Assignment
Search the entries for the word "drawn". Copy every line that holds it.

####################

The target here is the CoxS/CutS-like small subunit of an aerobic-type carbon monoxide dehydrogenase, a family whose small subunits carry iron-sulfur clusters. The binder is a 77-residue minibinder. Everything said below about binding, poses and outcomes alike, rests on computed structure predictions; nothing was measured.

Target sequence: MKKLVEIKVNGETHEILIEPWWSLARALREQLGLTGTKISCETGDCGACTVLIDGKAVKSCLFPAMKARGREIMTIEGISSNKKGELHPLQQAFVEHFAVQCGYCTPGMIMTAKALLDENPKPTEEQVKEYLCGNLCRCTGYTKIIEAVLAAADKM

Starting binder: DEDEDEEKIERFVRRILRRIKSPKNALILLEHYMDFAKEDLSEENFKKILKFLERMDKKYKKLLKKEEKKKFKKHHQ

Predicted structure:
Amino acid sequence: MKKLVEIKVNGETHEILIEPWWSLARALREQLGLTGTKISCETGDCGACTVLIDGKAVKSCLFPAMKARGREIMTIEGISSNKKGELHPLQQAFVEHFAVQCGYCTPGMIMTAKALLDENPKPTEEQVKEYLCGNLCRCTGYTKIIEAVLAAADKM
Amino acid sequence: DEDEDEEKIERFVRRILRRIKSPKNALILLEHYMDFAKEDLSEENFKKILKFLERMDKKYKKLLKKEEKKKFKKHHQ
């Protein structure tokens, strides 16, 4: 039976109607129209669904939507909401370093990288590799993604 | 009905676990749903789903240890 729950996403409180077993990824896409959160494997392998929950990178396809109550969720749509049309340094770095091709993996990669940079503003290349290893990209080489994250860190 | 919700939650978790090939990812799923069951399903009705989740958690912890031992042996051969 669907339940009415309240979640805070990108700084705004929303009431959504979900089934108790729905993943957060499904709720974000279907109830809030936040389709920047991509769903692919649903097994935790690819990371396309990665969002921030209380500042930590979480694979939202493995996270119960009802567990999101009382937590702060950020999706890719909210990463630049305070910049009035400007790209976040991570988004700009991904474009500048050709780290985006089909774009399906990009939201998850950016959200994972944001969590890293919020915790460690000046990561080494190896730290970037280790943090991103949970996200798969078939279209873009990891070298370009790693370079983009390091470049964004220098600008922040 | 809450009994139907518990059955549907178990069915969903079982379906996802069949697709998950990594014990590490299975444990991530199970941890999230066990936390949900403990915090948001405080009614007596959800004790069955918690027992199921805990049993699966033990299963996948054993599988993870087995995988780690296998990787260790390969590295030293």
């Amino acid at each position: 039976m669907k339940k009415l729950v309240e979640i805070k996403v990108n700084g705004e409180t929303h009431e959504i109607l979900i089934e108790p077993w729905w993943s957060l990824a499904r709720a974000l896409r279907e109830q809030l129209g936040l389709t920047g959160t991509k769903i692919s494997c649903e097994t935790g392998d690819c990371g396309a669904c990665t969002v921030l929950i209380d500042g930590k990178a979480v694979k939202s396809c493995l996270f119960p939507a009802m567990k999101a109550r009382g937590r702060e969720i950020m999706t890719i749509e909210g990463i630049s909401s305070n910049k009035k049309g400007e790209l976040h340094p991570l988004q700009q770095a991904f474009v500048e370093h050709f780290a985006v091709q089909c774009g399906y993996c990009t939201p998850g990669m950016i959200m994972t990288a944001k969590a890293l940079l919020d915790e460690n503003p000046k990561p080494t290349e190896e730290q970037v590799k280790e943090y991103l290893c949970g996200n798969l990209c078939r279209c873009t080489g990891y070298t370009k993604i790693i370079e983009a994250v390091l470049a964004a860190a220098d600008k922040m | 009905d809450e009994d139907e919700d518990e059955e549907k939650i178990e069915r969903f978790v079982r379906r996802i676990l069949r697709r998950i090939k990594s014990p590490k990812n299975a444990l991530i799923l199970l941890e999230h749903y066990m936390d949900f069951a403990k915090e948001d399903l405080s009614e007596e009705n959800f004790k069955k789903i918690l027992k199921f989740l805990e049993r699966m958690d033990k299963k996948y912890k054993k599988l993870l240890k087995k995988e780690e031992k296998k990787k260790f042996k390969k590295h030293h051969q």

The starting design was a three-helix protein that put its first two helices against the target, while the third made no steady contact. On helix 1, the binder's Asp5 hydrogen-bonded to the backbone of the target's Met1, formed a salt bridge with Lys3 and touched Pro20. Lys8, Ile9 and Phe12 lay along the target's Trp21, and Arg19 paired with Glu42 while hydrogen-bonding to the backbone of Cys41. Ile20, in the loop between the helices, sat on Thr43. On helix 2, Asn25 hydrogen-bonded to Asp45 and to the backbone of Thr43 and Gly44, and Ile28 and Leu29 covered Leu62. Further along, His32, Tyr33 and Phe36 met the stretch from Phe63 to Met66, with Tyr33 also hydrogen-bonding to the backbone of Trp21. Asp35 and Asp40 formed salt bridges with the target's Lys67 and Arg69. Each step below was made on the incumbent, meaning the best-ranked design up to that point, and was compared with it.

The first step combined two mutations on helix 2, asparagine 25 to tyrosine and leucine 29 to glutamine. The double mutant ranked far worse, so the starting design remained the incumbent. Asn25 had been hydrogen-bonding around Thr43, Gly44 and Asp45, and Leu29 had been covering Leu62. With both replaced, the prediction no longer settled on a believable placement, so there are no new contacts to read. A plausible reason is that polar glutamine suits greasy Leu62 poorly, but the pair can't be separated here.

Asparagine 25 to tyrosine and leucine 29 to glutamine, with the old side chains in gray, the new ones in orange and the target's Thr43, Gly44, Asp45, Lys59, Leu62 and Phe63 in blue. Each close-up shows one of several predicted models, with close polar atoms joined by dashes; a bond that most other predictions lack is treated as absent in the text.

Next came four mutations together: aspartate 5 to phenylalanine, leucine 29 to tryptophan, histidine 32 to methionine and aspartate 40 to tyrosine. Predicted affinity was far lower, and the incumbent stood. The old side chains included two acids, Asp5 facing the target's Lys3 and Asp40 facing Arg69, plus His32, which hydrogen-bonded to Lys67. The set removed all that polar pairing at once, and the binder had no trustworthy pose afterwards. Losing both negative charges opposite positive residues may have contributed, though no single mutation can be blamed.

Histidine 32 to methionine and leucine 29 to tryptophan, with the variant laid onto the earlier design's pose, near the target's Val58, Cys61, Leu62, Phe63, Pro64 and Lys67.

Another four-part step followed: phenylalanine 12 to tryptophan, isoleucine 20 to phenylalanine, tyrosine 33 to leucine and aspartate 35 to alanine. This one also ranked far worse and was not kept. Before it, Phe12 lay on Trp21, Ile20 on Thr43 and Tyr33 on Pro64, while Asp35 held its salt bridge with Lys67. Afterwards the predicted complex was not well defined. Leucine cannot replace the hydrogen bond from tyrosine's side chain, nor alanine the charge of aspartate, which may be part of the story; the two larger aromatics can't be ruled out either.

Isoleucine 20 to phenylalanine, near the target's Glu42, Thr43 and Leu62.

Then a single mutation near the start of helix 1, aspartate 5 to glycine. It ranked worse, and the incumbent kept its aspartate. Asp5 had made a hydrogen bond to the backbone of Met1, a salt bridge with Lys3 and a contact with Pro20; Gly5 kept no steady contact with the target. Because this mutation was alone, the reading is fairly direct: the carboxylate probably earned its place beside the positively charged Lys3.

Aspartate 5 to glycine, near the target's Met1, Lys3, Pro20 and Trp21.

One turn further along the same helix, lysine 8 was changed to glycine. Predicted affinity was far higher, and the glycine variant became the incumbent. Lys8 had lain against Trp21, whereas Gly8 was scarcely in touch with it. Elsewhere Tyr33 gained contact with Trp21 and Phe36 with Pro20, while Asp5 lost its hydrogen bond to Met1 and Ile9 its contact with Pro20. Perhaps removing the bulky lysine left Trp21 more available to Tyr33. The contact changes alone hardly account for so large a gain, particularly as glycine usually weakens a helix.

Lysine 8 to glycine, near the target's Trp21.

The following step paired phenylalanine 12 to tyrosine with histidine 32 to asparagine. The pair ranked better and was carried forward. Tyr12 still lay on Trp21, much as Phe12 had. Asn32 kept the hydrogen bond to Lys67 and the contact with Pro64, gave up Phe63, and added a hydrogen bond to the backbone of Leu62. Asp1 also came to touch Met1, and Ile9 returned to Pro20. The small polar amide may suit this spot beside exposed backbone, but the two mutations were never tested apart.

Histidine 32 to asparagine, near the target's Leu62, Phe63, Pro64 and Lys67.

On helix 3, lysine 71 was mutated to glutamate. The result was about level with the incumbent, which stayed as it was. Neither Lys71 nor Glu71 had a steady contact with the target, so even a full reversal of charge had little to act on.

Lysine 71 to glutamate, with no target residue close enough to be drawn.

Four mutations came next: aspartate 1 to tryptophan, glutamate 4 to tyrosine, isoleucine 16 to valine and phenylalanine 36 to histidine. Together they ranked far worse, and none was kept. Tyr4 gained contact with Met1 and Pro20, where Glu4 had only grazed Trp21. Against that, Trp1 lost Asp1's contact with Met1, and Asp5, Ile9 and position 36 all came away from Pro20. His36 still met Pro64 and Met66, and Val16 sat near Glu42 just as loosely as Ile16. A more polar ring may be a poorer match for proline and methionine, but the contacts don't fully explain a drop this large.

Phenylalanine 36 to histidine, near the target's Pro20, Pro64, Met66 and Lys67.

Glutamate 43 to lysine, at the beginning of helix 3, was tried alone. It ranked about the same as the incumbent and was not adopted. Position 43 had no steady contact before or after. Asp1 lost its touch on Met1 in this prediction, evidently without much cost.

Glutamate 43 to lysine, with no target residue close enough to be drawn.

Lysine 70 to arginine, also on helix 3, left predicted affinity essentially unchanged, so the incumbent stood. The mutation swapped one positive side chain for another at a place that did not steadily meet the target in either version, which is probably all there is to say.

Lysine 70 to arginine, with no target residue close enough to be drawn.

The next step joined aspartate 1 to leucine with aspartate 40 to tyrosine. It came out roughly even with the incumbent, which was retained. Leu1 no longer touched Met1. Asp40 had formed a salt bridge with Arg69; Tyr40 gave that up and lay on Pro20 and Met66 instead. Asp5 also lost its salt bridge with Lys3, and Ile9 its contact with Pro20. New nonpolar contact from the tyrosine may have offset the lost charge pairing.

####################

Your response
Lysine 71 to glutamate, with no target residue close enough to be drawn.
Glutamate 43 to lysine, with no target residue close enough to be drawn.
Lysine 70 to arginine, with no target residue close enough to be drawn.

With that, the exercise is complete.